The Parade

Title: The General of None

On June 14, 2025, Washington, D.C. was louder than usual.

The skies above the National Mall shook as a squadron of Apache helicopters flew overhead in formation. Tanks—real tanks—rumbled down Constitution Avenue, their massive frames softened only slightly by rubber track pads to protect the streets. Spectators lined both sides, waving flags, filming with phones, or standing still, uncertain whether to cheer or grimace. On this day, the parade was officially in celebration of the 250th anniversary of the U.S. Army.

Unofficially, it was also Donald J. Trump’s 79th birthday.

Seated high on a custom-built dais near the Lincoln Memorial, Trump watched it all unfold. He wore a dark navy uniform styled loosely on a five-star general’s attire, stitched with medals that shimmered in the morning sun. None were earned in military service—he had never served—but each carried some symbolic weight: “Medal of National Prosperity,” “Order of the Southern Border,” “Medal of Twitter Valor.” Some were crafted solely for the day.

Flanked by allies—Steve Bannon on one side, Kimberly Guilfoyle on the other—Trump stood when the tanks passed. Behind him, the bleachers held former administration officials, conservative media personalities, and a few sympathetic foreign dignitaries. They applauded as F-22s performed a flyover, spelling out “USA” in smoke.

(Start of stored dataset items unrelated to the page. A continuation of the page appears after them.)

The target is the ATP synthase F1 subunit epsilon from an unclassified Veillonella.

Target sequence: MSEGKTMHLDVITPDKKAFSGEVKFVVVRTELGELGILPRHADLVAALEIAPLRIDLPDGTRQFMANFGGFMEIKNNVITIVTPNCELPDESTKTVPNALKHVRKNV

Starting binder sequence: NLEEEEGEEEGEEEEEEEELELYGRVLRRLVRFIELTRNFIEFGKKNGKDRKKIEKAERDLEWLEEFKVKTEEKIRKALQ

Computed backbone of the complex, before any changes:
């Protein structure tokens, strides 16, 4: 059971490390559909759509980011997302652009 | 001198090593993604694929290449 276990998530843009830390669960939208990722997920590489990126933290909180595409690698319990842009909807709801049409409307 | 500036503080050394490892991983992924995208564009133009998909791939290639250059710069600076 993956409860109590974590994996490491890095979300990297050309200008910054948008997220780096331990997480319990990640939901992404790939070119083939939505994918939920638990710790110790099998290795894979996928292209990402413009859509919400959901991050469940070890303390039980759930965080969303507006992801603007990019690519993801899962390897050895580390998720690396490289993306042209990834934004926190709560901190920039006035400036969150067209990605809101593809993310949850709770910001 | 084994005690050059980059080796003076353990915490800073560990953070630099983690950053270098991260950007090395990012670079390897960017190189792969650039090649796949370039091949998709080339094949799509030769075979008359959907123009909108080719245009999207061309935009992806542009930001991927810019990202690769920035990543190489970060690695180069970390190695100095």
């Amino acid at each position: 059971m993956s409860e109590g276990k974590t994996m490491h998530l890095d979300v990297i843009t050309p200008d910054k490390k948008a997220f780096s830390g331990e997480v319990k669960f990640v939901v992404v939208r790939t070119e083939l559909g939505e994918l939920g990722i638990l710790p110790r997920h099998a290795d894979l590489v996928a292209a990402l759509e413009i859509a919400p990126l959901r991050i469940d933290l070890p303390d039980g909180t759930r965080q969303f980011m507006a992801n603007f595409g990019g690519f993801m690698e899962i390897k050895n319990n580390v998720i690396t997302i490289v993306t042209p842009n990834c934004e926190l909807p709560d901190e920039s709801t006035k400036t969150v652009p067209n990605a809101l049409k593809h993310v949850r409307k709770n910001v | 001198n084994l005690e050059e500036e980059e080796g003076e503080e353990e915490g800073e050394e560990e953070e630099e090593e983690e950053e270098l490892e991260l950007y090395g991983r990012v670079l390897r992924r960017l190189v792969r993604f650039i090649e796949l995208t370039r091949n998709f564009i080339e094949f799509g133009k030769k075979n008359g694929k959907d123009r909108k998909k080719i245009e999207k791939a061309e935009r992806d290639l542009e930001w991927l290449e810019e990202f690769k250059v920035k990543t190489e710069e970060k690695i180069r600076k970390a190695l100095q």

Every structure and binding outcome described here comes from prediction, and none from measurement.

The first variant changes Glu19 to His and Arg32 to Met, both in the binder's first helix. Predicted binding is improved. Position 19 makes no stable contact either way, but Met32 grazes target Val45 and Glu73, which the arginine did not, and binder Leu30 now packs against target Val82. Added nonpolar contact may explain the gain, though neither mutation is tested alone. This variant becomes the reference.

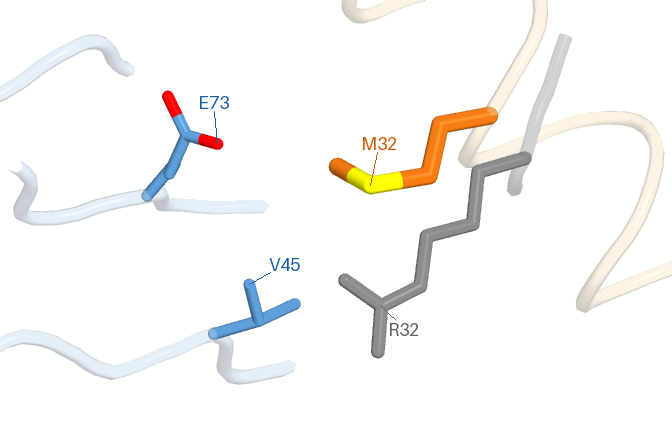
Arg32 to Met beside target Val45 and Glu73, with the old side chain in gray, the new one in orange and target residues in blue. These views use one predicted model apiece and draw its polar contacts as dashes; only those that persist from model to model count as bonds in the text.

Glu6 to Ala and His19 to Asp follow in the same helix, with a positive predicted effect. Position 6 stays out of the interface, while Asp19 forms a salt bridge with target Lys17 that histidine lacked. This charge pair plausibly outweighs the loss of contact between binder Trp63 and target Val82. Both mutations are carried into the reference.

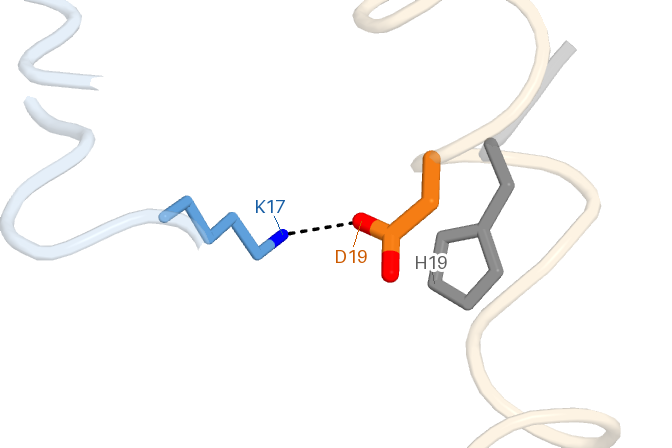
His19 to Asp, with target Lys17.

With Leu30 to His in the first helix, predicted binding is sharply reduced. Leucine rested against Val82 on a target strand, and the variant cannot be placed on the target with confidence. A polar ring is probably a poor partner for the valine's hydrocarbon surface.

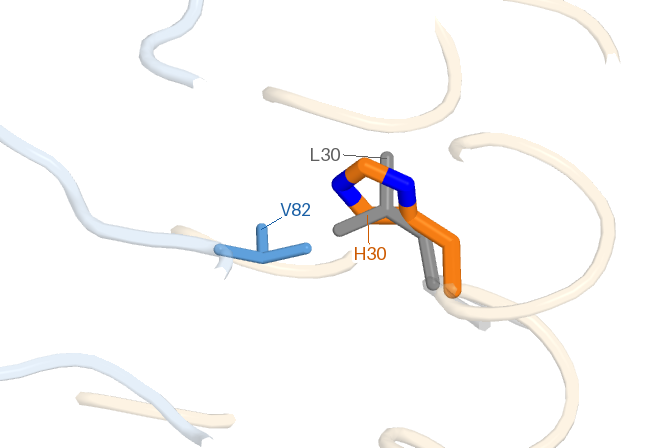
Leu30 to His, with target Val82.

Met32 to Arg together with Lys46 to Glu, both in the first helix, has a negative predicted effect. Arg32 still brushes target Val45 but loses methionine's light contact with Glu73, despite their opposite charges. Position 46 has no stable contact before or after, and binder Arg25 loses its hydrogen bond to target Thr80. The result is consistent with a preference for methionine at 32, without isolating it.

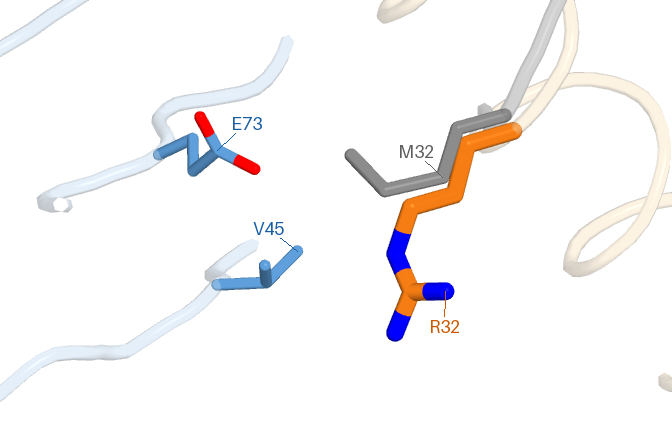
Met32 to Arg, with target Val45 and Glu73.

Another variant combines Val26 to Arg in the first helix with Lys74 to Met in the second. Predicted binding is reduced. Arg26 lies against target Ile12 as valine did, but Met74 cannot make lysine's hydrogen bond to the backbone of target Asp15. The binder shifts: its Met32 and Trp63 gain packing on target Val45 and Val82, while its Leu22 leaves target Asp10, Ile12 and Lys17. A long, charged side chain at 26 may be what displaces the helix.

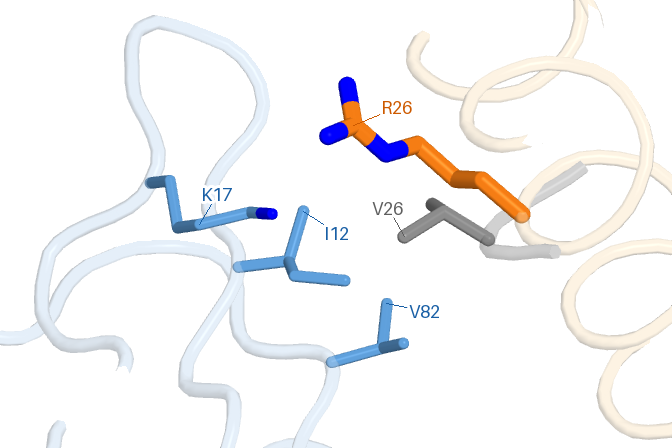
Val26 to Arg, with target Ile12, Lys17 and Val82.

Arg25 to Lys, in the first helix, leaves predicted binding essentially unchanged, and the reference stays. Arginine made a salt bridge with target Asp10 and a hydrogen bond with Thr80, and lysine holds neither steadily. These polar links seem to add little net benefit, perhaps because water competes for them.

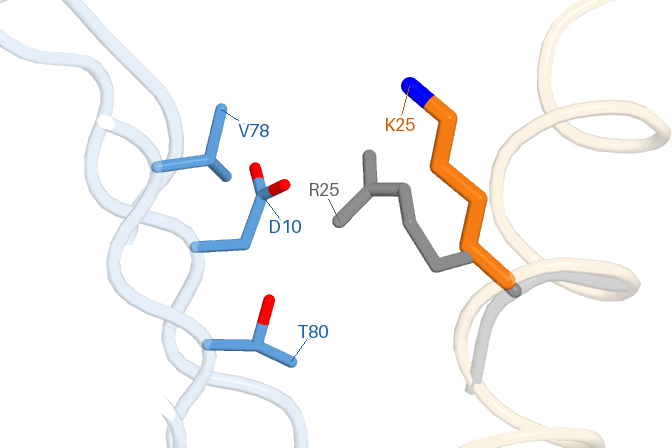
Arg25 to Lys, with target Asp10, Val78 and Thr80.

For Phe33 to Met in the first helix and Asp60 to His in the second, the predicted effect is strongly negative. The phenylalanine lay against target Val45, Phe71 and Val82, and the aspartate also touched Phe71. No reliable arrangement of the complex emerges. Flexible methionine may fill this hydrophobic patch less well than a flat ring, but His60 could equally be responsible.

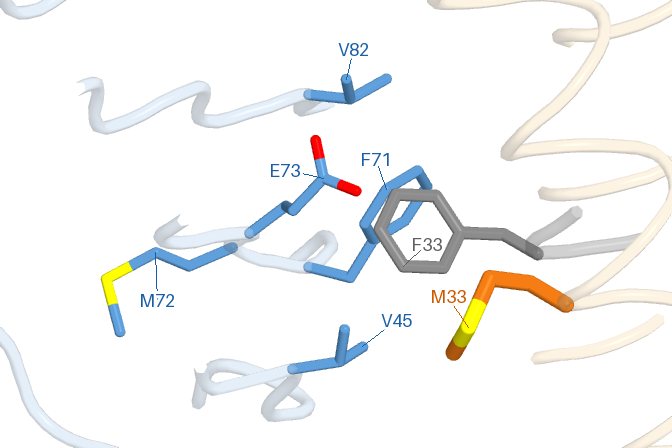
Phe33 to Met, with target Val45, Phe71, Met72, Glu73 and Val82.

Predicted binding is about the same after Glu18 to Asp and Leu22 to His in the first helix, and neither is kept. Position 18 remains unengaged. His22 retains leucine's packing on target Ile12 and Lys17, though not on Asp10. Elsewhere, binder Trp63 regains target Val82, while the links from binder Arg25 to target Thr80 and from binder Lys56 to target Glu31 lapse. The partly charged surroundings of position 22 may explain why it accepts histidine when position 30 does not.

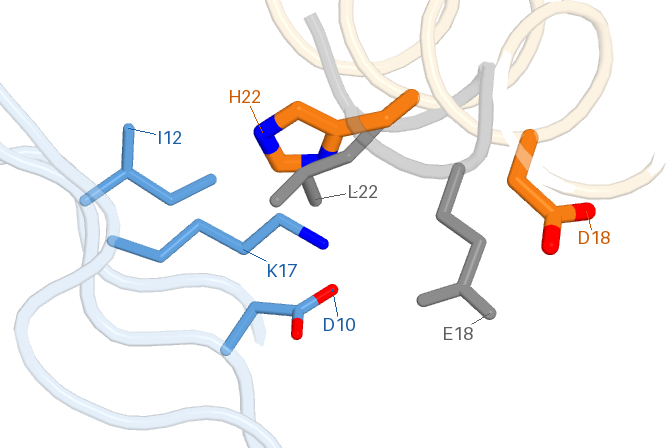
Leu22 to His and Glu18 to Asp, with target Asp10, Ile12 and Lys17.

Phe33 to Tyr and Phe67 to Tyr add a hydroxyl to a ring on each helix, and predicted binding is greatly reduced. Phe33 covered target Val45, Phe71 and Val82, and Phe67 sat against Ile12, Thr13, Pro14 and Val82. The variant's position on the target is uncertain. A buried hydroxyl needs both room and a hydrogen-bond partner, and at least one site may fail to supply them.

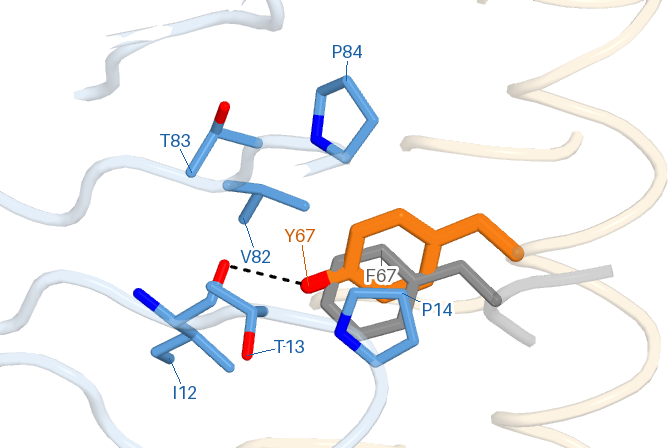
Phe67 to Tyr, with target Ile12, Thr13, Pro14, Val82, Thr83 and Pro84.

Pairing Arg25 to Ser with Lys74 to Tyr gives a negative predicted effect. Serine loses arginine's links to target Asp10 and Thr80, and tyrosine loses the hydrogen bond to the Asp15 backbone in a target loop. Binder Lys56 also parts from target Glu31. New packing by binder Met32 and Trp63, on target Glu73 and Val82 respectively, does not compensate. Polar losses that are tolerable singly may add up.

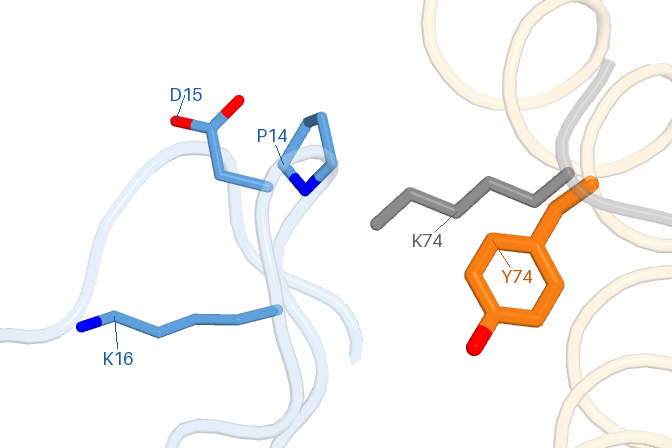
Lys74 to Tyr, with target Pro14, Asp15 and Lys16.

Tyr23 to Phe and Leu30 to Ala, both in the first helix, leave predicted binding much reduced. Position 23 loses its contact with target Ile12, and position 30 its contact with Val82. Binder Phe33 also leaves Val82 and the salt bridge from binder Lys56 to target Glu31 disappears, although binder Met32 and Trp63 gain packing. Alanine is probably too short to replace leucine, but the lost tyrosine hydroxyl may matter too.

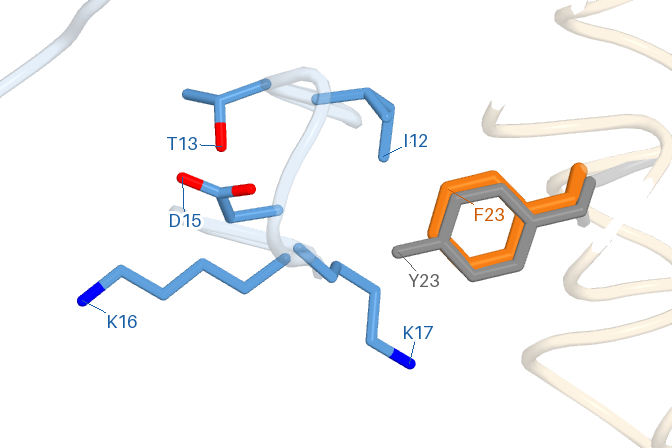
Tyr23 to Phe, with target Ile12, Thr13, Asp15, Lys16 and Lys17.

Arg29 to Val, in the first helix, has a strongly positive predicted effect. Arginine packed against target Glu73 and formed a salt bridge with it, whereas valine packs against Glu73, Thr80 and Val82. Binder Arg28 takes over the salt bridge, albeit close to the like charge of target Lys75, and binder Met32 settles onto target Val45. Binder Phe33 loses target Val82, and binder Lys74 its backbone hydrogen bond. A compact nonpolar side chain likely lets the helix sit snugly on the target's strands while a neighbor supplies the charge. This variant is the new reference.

Across the Reflecting Pool, behind a row of temporary fencing and two layers of National Guard, a different crowd had gathered. Protesters.

They held signs: “Valor isn’t cosplay.” “Stop stealing our uniforms.” “No tanks on democracy’s streets.”

Some wore mock versions of Trump’s uniform, complete with toy medals and plastic epaulettes. A group of veterans stood silently, backs turned to the parade, hands folded over old photos of friends who never returned from war.

“He can play dress-up all he wants,” one veteran muttered to a reporter, “but real generals don’t need to throw themselves a parade.”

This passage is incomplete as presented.